┏━━

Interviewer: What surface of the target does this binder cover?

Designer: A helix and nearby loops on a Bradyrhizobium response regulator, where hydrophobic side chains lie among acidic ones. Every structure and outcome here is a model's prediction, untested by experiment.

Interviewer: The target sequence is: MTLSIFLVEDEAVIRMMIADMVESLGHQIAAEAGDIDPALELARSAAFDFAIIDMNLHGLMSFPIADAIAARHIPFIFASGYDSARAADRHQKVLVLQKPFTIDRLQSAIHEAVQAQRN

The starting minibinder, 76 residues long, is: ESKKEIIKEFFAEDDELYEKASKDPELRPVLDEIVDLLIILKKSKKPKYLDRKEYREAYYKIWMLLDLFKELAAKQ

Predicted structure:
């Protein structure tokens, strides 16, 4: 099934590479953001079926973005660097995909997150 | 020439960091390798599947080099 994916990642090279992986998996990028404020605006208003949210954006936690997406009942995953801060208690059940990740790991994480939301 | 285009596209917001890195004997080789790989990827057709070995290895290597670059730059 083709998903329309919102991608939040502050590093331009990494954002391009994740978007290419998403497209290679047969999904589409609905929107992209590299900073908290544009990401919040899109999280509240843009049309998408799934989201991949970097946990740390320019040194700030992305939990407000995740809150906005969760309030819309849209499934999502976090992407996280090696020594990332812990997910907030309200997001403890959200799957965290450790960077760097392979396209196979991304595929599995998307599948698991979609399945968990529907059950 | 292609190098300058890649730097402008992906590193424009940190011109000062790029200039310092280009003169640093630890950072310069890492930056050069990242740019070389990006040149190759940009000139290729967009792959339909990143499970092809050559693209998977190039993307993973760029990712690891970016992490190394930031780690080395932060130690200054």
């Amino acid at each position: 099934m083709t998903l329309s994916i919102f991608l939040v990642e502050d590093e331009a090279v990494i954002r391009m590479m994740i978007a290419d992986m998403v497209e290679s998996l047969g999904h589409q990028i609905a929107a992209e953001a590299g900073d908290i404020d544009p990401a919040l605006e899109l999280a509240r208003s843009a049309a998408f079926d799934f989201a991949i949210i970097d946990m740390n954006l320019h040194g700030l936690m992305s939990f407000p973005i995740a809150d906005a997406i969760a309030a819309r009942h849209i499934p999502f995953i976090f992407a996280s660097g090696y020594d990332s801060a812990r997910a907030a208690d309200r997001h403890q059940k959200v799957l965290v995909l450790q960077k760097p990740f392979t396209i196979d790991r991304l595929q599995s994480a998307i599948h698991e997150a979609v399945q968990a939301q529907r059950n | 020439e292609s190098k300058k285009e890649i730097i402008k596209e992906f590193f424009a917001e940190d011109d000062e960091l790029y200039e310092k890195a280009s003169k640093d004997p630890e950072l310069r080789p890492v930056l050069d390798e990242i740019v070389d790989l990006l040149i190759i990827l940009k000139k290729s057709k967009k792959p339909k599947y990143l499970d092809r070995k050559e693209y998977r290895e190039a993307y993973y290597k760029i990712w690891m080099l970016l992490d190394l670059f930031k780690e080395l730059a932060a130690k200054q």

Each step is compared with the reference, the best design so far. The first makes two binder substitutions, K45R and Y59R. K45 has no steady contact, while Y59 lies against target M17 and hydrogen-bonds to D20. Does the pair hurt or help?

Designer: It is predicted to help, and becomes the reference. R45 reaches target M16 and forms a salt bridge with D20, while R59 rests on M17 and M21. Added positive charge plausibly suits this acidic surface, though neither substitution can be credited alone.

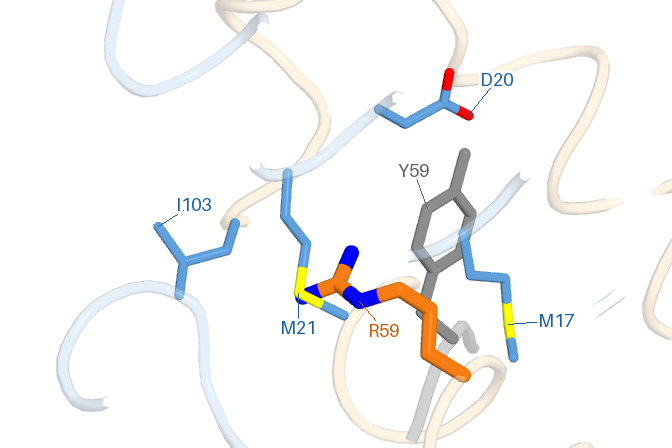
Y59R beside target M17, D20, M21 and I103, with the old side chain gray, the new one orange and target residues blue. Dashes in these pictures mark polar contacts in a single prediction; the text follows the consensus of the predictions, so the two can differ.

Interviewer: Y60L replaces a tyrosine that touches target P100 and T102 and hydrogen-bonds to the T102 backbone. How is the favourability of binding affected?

┗━━

The data above must be copied exactly. Leave out the pictures.

— Answer for this exercise —
Interviewer: What surface of the target does this binder cover?

Designer: A helix and nearby loops on a Bradyrhizobium response regulator, where hydrophobic side chains lie among acidic ones. Every structure and outcome here is a model's prediction, untested by experiment.

Interviewer: The target sequence is: MTLSIFLVEDEAVIRMMIADMVESLGHQIAAEAGDIDPALELARSAAFDFAIIDMNLHGLMSFPIADAIAARHIPFIFASGYDSARAADRHQKVLVLQKPFTIDRLQSAIHEAVQAQRN

The starting minibinder, 76 residues long, is: ESKKEIIKEFFAEDDELYEKASKDPELRPVLDEIVDLLIILKKSKKPKYLDRKEYREAYYKIWMLLDLFKELAAKQ

Predicted structure:
């Protein structure tokens, strides 16, 4: 099934590479953001079926973005660097995909997150 | 020439960091390798599947080099 994916990642090279992986998996990028404020605006208003949210954006936690997406009942995953801060208690059940990740790991994480939301 | 285009596209917001890195004997080789790989990827057709070995290895290597670059730059 083709998903329309919102991608939040502050590093331009990494954002391009994740978007290419998403497209290679047969999904589409609905929107992209590299900073908290544009990401919040899109999280509240843009049309998408799934989201991949970097946990740390320019040194700030992305939990407000995740809150906005969760309030819309849209499934999502976090992407996280090696020594990332812990997910907030309200997001403890959200799957965290450790960077760097392979396209196979991304595929599995998307599948698991979609399945968990529907059950 | 292609190098300058890649730097402008992906590193424009940190011109000062790029200039310092280009003169640093630890950072310069890492930056050069990242740019070389990006040149190759940009000139290729967009792959339909990143499970092809050559693209998977190039993307993973760029990712690891970016992490190394930031780690080395932060130690200054």
């Amino acid at each position: 099934m083709t998903l329309s994916i919102f991608l939040v990642e502050d590093e331009a090279v990494i954002r391009m590479m994740i978007a290419d992986m998403v497209e290679s998996l047969g999904h589409q990028i609905a929107a992209e953001a590299g900073d908290i404020d544009p990401a919040l605006e899109l999280a509240r208003s843009a049309a998408f079926d799934f989201a991949i949210i970097d946990m740390n954006l320019h040194g700030l936690m992305s939990f407000p973005i995740a809150d906005a997406i969760a309030a819309r009942h849209i499934p999502f995953i976090f992407a996280s660097g090696y020594d990332s801060a812990r997910a907030a208690d309200r997001h403890q059940k959200v799957l965290v995909l450790q960077k760097p990740f392979t396209i196979d790991r991304l595929q599995s994480a998307i599948h698991e997150a979609v399945q968990a939301q529907r059950n | 020439e292609s190098k300058k285009e890649i730097i402008k596209e992906f590193f424009a917001e940190d011109d000062e960091l790029y200039e310092k890195a280009s003169k640093d004997p630890e950072l310069r080789p890492v930056l050069d390798e990242i740019v070389d790989l990006l040149i190759i990827l940009k000139k290729s057709k967009k792959p339909k599947y990143l499970d092809r070995k050559e693209y998977r290895e190039a993307y993973y290597k760029i990712w690891m080099l970016l992490d190394l670059f930031k780690e080395l730059a932060a130690k200054q």

Each step is compared with the reference, the best design so far. The first makes two binder substitutions, K45R and Y59R. K45 has no steady contact, while Y59 lies against target M17 and hydrogen-bonds to D20. Does the pair hurt or help?

Designer: It is predicted to help, and becomes the reference. R45 reaches target M16 and forms a salt bridge with D20, while R59 rests on M17 and M21. Added positive charge plausibly suits this acidic surface, though neither substitution can be credited alone.

Y59R beside target M17, D20, M21 and I103, with the old side chain gray, the new one orange and target residues blue. Dashes in these pictures mark polar contacts in a single prediction; the text follows the consensus of the predictions, so the two can differ.

Interviewer: Y60L replaces a tyrosine that touches target P100 and T102 and hydrogen-bonds to the T102 backbone. How is the favourability of binding affected?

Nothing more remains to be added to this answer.